◆ Exercise
Data follows below. Repeat exactly the lines between the line holding "Result: The variant is" and the line holding "## Variant 7: L3M + I50D", inclusive, and nothing more; drop pictures.

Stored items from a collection
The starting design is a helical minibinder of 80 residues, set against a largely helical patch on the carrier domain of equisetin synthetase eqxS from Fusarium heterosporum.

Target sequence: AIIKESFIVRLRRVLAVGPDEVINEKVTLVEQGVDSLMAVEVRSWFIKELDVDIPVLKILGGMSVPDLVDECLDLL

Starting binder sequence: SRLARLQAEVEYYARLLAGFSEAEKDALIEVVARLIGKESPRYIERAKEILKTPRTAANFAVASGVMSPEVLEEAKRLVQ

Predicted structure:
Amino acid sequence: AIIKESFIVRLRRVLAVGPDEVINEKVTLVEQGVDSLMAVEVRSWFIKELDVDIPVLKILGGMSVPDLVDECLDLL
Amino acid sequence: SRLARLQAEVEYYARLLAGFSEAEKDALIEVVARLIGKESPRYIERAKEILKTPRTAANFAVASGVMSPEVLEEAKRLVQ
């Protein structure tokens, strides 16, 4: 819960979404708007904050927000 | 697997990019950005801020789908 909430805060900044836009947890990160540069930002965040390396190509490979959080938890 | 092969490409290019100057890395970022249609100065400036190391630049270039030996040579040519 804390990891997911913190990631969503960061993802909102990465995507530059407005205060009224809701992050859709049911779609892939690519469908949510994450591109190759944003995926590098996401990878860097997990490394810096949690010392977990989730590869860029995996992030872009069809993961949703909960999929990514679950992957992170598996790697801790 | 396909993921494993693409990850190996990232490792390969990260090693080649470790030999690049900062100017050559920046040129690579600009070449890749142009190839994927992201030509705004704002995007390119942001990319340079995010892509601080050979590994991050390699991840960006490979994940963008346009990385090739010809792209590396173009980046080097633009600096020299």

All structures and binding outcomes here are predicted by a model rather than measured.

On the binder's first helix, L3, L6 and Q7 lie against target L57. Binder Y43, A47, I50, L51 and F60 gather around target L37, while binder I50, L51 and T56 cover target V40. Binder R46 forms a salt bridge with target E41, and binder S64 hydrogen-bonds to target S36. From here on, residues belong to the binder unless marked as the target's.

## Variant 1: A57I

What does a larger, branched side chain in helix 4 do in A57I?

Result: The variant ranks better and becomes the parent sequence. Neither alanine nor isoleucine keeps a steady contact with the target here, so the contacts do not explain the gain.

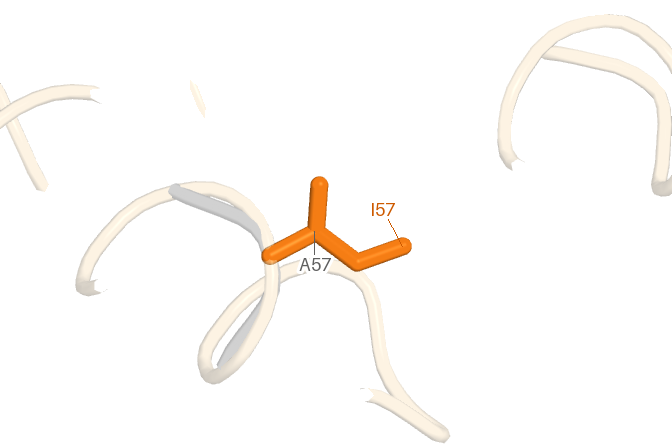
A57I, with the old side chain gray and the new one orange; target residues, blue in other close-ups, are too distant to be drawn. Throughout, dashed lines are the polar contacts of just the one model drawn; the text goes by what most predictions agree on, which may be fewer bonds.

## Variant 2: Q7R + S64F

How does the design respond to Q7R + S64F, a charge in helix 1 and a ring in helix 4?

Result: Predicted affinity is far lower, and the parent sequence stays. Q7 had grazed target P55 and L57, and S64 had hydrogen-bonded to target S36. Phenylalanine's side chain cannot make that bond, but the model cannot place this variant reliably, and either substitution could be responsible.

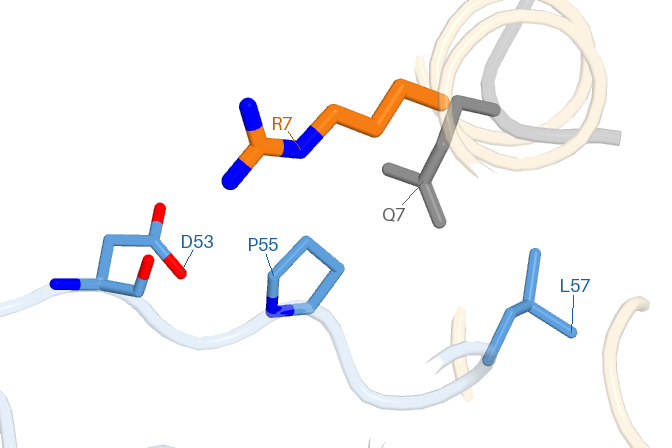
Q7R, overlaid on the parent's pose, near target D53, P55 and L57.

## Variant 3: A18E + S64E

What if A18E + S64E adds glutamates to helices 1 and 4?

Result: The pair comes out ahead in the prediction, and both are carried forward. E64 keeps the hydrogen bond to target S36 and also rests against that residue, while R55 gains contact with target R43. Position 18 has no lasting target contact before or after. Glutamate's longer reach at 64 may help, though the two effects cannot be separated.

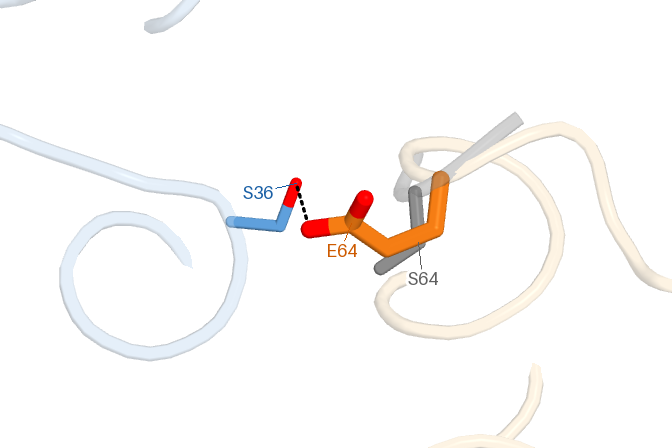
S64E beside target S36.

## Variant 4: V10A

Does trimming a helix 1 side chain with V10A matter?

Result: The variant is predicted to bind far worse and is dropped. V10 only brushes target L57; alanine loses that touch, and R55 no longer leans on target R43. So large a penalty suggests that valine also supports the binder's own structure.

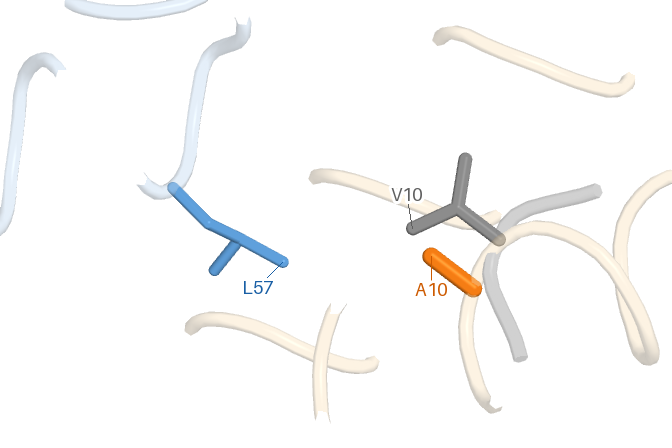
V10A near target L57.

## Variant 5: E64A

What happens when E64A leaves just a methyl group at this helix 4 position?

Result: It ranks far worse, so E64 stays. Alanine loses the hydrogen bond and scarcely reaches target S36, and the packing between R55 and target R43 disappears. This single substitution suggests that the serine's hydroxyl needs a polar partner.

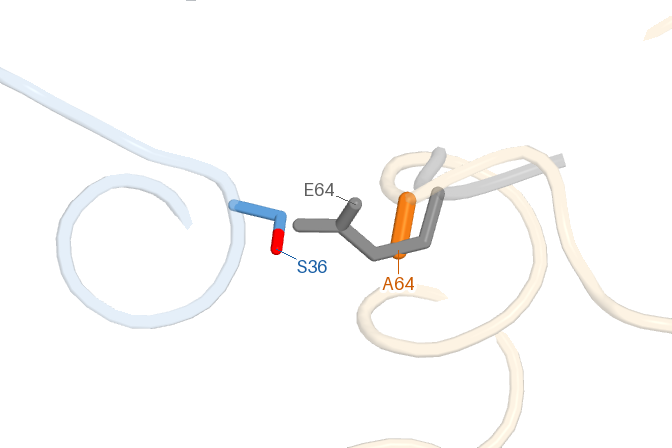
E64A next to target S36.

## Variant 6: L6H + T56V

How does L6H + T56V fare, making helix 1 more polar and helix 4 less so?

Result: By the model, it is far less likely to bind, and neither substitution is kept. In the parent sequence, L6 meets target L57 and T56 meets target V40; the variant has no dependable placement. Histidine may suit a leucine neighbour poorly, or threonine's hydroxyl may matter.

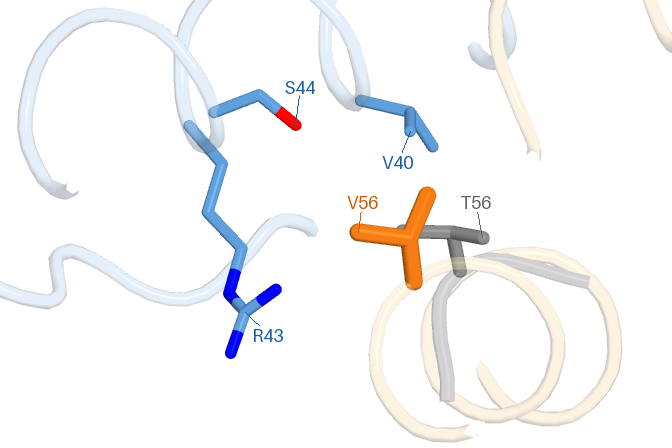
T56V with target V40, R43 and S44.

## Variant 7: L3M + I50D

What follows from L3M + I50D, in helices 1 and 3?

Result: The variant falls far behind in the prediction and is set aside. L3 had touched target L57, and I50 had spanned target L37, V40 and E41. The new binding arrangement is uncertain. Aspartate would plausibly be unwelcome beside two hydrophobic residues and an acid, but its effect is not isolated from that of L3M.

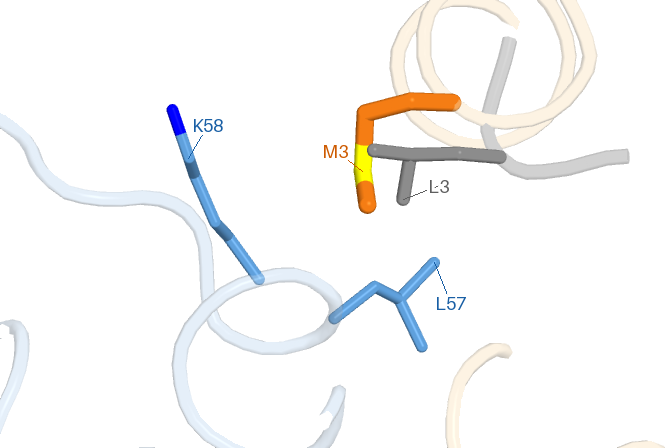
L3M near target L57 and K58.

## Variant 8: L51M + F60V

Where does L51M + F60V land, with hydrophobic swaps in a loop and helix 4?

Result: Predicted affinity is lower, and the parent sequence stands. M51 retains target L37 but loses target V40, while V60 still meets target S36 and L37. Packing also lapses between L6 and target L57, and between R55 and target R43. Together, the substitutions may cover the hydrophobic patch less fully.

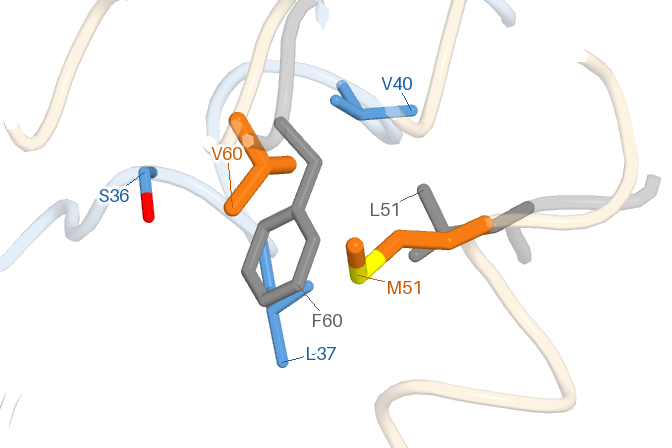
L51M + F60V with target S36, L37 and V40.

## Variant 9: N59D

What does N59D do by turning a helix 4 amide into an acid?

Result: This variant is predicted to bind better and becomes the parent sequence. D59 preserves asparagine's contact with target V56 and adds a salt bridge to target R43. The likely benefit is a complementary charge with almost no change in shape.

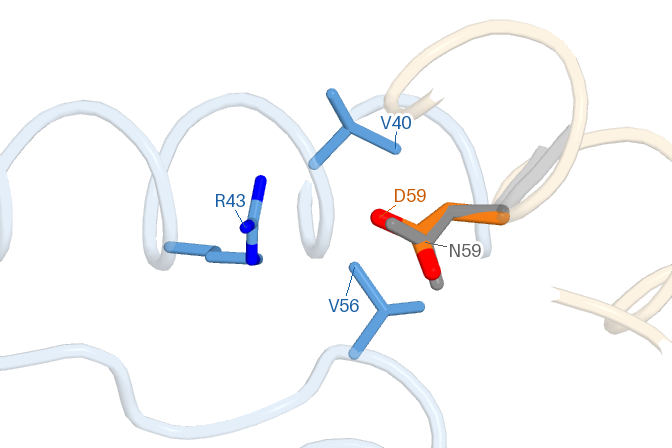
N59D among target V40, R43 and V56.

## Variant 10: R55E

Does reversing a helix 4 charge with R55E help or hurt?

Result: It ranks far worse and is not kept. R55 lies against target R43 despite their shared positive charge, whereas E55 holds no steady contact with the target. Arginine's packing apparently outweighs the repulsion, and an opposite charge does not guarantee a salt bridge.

◆ Answer below
Result: The variant is predicted to bind far worse and is dropped. V10 only brushes target L57; alanine loses that touch, and R55 no longer leans on target R43. So large a penalty suggests that valine also supports the binder's own structure.

V10A near target L57.

## Variant 5: E64A

What happens when E64A leaves just a methyl group at this helix 4 position?

Result: It ranks far worse, so E64 stays. Alanine loses the hydrogen bond and scarcely reaches target S36, and the packing between R55 and target R43 disappears. This single substitution suggests that the serine's hydroxyl needs a polar partner.

E64A next to target S36.

## Variant 6: L6H + T56V

How does L6H + T56V fare, making helix 1 more polar and helix 4 less so?

Result: By the model, it is far less likely to bind, and neither substitution is kept. In the parent sequence, L6 meets target L57 and T56 meets target V40; the variant has no dependable placement. Histidine may suit a leucine neighbour poorly, or threonine's hydroxyl may matter.

T56V with target V40, R43 and S44.

## Variant 7: L3M + I50D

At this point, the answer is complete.